In some ways big gains have occurred since 1997 with artemisinin combination therapy, or ACTs, and even the prototype malaria vaccine that is currently in clinical trials, and in other ways, it seems we’re in the same spot. One step forward, two steps back? Many countries on the path to malaria elimination are seeing prevalence numbers slowly increasing: indoor residual spraying of insecticide is effective, and yet governments cannot afford to keep it on steady rotation and once the chemicals wear off, transmission rates climb again; bed-nets are also effective however after numerous behavior studies, no one can pin down why people do not sleep under them; vector control and keeping bugs out of the home is also a moving target based on the mosquitos anopheles and time of the day it typically bites- could something as simple as a solid door be the solution for keeping mosquitos out? And what if your house is hot and you want to open the door? Of course, resistance to treatment and spraying is on the rise and something to be watched as many health care providers subscribe treatment based on symptoms and not diagnostic results. Rapid tests are present, and yet only can really detect symptomatic carriers. Much of the undertone of the conference is that new tools are necessary to combat malaria- and of course, this is what my organization is working on- however making something effective and affordable aside- integrating new tools into homes and primary care settings is not simple.
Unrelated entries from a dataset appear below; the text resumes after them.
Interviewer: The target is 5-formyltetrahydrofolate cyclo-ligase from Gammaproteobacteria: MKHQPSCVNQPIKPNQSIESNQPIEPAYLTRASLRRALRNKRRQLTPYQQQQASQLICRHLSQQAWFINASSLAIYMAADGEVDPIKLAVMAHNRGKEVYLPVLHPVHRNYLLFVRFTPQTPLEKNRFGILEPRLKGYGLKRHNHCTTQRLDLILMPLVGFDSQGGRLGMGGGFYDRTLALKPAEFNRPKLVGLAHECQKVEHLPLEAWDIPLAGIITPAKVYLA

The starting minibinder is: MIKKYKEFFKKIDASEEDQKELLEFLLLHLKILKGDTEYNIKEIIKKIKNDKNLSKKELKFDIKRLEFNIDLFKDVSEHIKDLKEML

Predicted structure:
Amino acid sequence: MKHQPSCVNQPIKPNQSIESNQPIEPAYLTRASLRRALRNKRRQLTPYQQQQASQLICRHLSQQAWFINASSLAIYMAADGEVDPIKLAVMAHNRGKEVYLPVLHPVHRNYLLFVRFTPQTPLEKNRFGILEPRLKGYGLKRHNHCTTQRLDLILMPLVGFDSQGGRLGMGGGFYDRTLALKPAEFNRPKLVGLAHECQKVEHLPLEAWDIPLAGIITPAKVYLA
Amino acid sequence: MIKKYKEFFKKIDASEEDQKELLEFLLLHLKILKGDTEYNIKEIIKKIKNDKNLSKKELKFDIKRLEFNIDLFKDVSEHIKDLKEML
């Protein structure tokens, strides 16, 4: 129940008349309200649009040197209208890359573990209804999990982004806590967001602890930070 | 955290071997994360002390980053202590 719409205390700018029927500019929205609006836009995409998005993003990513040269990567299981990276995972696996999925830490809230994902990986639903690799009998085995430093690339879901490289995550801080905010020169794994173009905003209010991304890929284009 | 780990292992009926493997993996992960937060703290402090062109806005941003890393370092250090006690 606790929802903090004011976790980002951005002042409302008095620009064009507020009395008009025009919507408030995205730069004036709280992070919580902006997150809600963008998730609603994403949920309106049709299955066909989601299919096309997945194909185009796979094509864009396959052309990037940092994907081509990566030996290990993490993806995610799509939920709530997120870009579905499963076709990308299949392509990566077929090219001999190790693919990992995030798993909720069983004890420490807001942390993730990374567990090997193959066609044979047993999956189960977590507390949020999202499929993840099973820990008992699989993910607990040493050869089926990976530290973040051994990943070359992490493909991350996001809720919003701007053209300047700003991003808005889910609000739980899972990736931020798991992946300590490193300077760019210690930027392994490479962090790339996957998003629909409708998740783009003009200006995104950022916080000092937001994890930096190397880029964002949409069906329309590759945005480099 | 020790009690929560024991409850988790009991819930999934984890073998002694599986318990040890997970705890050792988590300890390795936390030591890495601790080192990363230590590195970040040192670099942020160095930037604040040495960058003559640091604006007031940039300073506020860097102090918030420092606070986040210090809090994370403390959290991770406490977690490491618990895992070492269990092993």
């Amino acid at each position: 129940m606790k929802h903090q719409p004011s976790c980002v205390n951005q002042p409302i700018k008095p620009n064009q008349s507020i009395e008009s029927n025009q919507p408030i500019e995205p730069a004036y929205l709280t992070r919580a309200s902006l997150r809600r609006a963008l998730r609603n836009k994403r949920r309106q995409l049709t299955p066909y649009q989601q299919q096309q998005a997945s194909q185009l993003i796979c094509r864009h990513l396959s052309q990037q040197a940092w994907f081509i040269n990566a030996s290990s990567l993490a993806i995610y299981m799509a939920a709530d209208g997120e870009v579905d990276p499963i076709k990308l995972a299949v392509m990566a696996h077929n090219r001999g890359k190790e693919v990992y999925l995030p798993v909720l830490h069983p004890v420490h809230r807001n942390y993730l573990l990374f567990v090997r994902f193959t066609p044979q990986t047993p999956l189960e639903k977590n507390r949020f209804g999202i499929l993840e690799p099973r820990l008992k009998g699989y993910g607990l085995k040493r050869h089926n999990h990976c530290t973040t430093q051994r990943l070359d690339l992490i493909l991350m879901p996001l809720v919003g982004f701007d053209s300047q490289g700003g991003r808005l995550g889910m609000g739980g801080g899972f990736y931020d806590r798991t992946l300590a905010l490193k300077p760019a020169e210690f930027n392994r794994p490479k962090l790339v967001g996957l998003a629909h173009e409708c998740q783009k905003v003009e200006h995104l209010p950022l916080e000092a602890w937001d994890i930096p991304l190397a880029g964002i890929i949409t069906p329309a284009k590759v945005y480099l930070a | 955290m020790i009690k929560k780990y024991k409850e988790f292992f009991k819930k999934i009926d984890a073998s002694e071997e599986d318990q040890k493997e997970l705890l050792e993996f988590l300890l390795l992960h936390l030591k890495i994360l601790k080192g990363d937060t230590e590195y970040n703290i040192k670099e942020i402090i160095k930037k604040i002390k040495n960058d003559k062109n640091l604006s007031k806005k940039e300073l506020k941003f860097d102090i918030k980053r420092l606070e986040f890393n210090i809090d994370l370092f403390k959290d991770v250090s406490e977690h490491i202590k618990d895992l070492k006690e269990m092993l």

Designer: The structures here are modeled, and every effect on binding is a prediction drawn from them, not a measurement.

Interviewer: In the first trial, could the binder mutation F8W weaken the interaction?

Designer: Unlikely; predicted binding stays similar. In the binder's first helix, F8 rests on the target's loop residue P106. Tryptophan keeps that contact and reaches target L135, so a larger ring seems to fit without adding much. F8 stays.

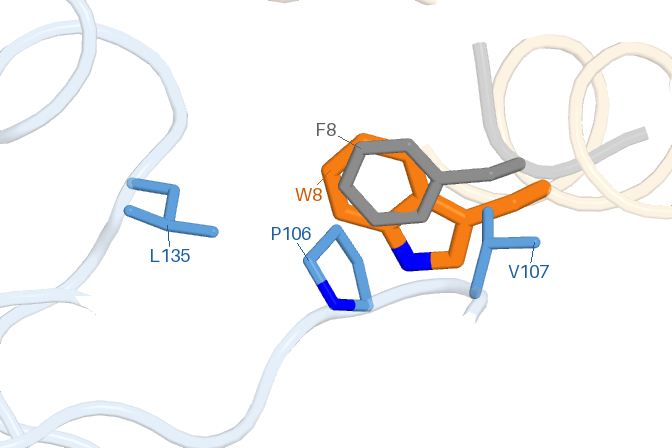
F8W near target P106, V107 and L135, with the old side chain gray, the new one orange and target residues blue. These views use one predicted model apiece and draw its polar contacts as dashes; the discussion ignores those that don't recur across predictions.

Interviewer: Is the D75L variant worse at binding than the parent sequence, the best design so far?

On top of seeing colleagues, listening to fantastic presentations, and giving a couple of talks myself, I really enjoyed being in Dakar. Dakar! It’s gorgeous- right on the water, the food is divine, and everything feels cosmopolitan. I’ve traveled throughout the country years ago as far north as the Mauritania Border and as far south as The Gambia- and I’m glad I know the reality of countryside. I’m glad I ate Yassa Poulet in an oversized bowl with my hands with the family who was hosting me, and I’m glad I understand the vastness of the dessert, the prayers of the people, and challenges it is to bring basic health care to remote locations.
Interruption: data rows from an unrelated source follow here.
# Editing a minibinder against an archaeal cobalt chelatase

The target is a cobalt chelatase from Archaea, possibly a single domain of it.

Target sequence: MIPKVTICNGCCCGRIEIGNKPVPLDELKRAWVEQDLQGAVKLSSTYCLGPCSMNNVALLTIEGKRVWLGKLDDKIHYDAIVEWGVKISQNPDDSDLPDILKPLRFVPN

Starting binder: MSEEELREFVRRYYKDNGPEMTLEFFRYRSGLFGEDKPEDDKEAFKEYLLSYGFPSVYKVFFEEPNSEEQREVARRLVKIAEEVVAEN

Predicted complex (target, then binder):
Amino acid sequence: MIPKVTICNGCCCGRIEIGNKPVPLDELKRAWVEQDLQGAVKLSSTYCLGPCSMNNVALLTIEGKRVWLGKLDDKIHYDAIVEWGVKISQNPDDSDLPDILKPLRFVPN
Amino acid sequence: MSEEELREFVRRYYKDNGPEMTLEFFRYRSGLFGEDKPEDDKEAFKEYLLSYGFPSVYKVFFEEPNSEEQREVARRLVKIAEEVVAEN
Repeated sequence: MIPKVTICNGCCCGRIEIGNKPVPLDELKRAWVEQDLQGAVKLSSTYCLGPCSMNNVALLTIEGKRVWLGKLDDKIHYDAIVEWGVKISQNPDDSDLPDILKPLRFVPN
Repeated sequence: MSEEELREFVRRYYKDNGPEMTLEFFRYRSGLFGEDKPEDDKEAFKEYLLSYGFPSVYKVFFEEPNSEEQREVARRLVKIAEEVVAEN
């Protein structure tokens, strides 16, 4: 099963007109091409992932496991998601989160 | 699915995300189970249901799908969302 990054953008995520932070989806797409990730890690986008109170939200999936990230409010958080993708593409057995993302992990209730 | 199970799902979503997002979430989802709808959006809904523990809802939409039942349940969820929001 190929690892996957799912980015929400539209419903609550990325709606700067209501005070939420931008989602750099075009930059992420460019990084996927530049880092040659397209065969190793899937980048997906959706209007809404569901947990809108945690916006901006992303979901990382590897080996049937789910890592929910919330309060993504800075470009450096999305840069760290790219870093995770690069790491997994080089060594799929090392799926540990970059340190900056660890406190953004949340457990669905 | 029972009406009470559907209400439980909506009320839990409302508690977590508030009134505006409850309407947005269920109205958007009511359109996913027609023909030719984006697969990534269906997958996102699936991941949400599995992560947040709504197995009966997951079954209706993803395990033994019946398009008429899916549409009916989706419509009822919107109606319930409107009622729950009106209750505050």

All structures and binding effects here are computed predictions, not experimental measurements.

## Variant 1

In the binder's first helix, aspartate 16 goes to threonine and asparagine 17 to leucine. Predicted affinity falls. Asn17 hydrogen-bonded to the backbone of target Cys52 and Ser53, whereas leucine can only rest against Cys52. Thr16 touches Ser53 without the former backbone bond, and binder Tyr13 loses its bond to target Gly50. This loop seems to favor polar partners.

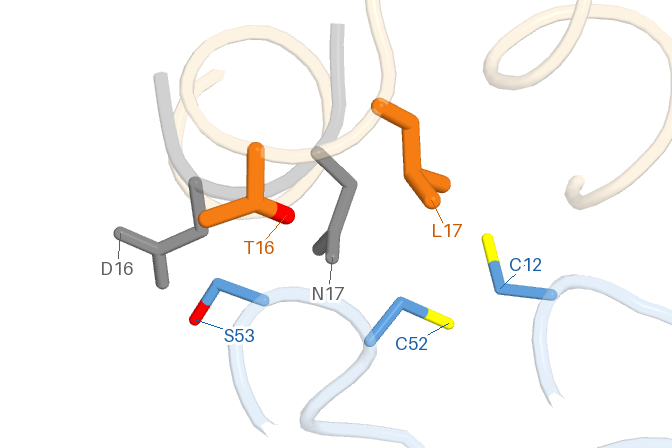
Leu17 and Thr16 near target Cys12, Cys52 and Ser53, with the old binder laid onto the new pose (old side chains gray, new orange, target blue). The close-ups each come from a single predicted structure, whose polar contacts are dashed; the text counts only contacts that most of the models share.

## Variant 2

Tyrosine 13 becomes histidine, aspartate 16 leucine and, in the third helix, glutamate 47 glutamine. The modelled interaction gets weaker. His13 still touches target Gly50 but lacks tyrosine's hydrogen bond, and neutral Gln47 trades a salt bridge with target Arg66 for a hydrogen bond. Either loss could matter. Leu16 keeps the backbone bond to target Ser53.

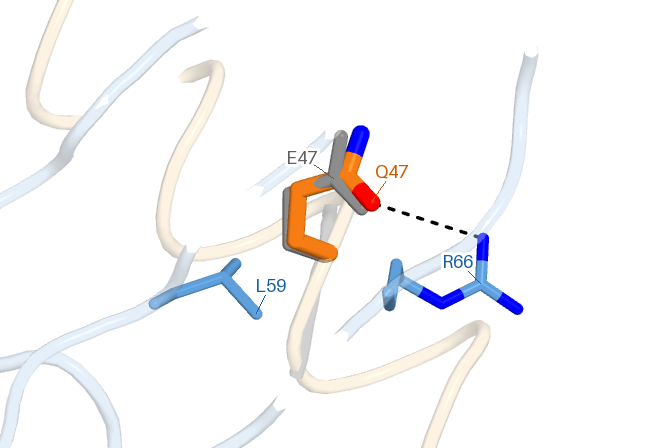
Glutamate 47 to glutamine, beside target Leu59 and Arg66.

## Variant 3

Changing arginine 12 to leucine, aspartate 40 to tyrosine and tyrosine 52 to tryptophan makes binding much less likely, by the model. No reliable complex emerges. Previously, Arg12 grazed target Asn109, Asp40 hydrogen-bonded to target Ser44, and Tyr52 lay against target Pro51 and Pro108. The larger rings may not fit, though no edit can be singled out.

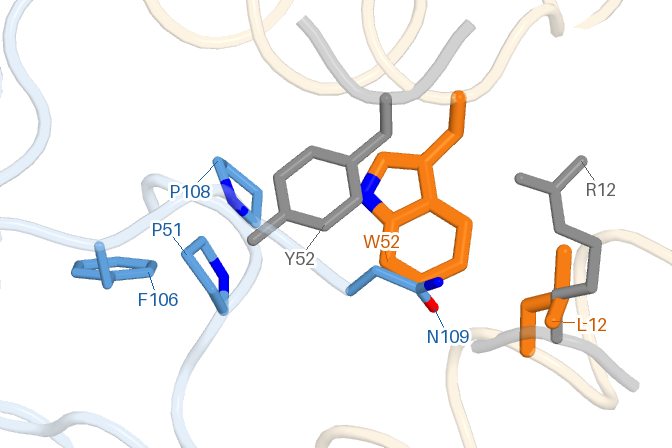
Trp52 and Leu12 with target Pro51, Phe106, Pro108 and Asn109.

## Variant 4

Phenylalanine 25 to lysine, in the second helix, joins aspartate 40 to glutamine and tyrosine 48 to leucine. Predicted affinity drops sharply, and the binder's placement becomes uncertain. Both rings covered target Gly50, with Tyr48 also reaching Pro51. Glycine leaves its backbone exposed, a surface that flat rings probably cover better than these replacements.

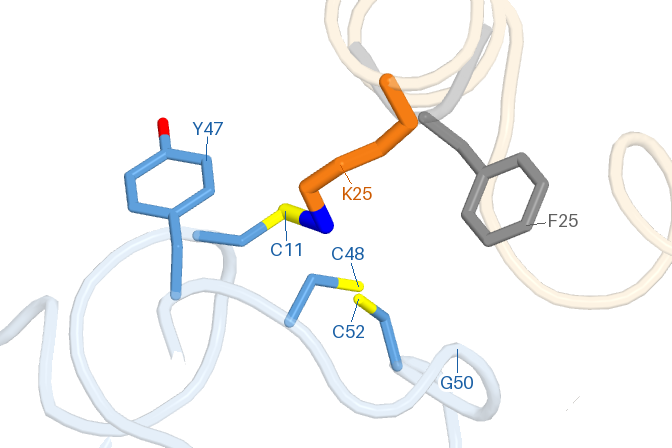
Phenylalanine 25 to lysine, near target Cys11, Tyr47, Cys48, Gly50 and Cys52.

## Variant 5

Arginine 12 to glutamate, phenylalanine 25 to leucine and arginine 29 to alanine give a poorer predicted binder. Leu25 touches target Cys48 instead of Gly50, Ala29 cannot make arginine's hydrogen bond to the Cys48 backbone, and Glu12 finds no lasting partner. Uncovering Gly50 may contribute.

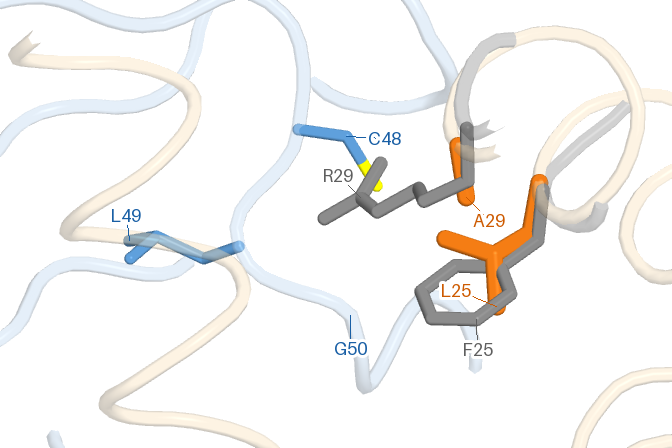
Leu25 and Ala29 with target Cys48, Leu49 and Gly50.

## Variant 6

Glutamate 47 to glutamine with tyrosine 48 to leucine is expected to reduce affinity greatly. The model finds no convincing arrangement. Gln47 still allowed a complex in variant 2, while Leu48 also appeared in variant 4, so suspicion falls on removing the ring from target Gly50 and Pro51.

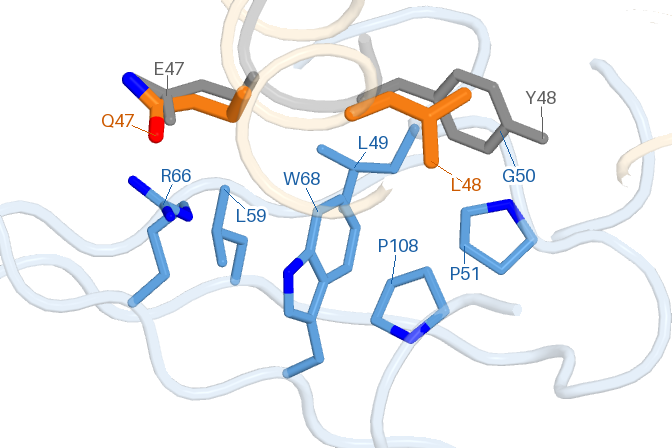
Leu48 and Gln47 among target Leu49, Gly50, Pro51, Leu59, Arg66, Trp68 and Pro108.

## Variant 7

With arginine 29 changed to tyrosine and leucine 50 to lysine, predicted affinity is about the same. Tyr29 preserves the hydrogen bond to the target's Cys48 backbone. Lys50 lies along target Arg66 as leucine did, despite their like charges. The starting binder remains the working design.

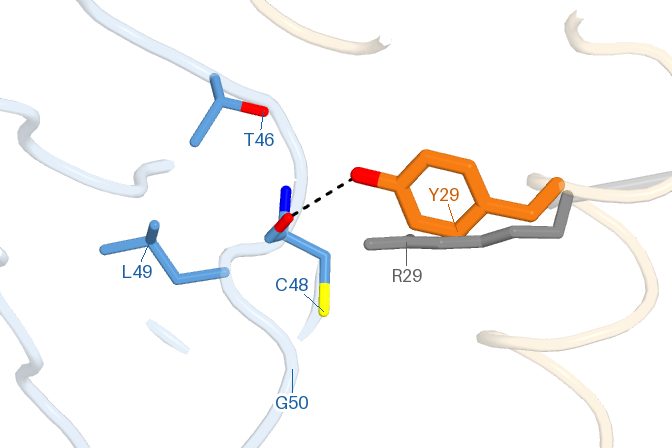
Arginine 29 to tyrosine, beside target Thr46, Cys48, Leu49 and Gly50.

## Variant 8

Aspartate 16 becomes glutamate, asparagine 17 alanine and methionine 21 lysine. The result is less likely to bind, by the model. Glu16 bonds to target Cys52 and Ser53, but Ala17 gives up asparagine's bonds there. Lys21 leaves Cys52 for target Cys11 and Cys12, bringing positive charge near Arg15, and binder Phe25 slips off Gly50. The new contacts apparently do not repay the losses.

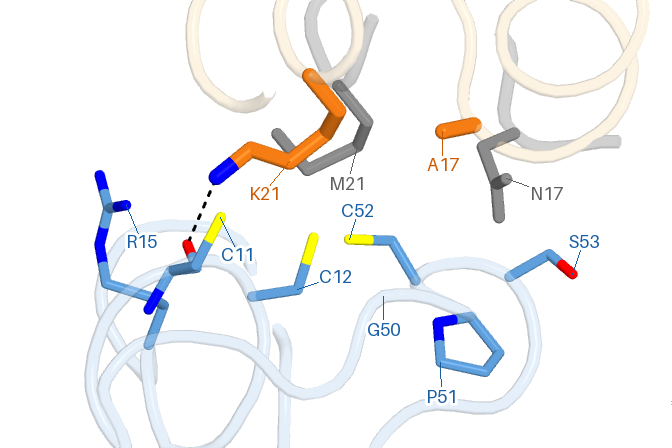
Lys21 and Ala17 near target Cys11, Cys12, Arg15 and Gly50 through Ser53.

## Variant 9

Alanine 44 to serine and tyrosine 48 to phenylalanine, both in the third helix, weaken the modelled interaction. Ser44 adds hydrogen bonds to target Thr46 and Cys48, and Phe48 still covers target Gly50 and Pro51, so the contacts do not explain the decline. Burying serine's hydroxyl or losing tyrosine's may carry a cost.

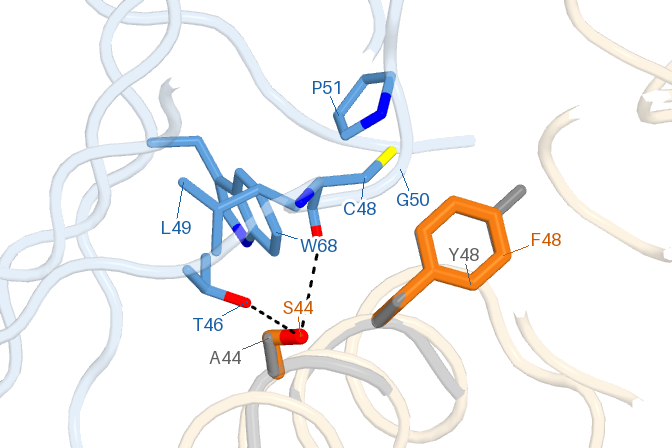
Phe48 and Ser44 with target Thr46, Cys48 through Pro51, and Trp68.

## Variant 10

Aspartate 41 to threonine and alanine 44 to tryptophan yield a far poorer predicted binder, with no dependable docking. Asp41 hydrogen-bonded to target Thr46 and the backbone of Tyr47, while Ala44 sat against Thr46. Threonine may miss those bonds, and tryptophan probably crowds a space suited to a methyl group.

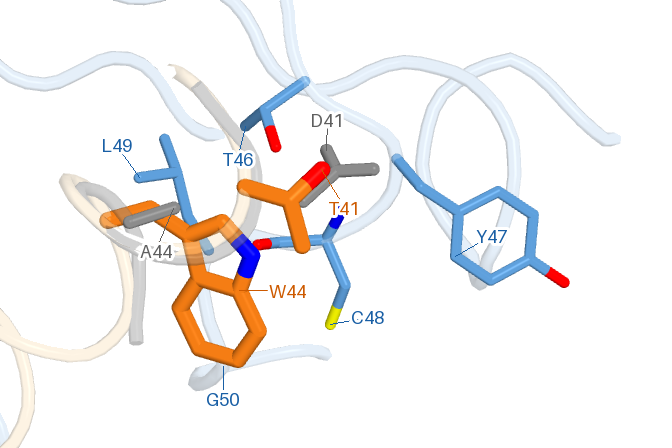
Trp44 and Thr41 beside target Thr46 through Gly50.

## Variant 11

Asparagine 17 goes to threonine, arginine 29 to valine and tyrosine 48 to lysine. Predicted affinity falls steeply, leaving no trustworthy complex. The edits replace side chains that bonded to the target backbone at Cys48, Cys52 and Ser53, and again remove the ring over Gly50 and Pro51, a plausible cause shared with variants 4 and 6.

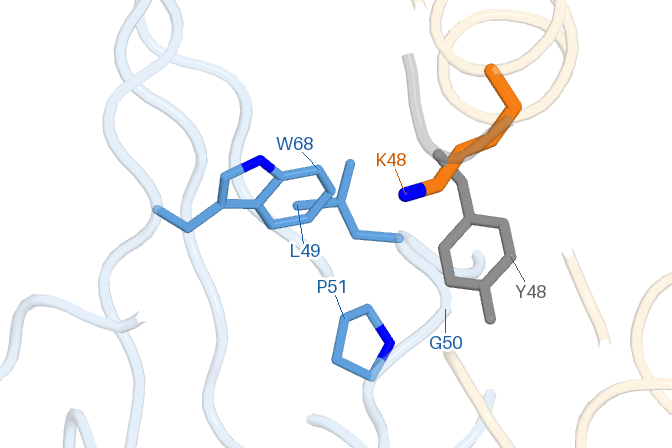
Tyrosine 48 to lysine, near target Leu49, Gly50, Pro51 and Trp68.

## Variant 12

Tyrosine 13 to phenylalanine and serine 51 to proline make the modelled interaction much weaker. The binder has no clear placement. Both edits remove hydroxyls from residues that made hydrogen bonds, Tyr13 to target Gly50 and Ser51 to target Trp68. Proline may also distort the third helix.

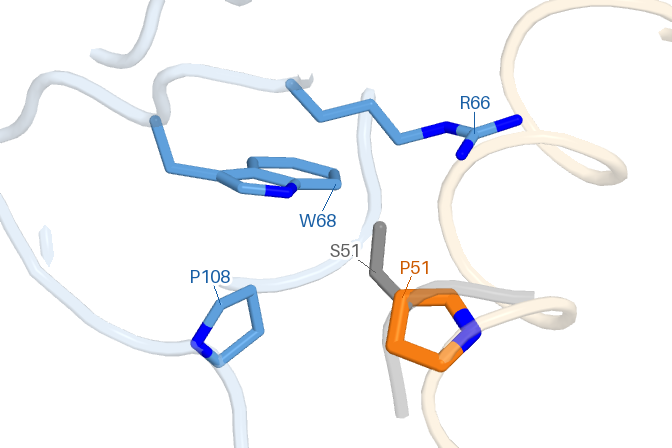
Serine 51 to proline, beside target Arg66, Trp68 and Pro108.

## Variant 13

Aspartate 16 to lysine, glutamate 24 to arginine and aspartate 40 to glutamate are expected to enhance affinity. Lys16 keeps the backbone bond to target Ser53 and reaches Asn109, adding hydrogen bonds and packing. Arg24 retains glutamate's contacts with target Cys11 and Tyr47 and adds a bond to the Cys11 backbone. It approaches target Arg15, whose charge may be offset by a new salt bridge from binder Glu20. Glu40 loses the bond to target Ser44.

Cumbersome logistics kept all conference goers real. The conference facility was an hour away from the city center so everyday we were picked up at our respective hotels at 7:30 in the morning and dropped back at our hotels as late as 8:30 pm. I got to stay at a posh hotel with an incredible pool. So every night (one of my #1 travel rules is to always bring a swim cap and goggles wherever I travel) I jumped into the outdoor pool in the pitch dark and swam laps. While the silence was deafening, my brain doesn’t move unless my body does and I needed the release at the end of the long days. A very cool visit.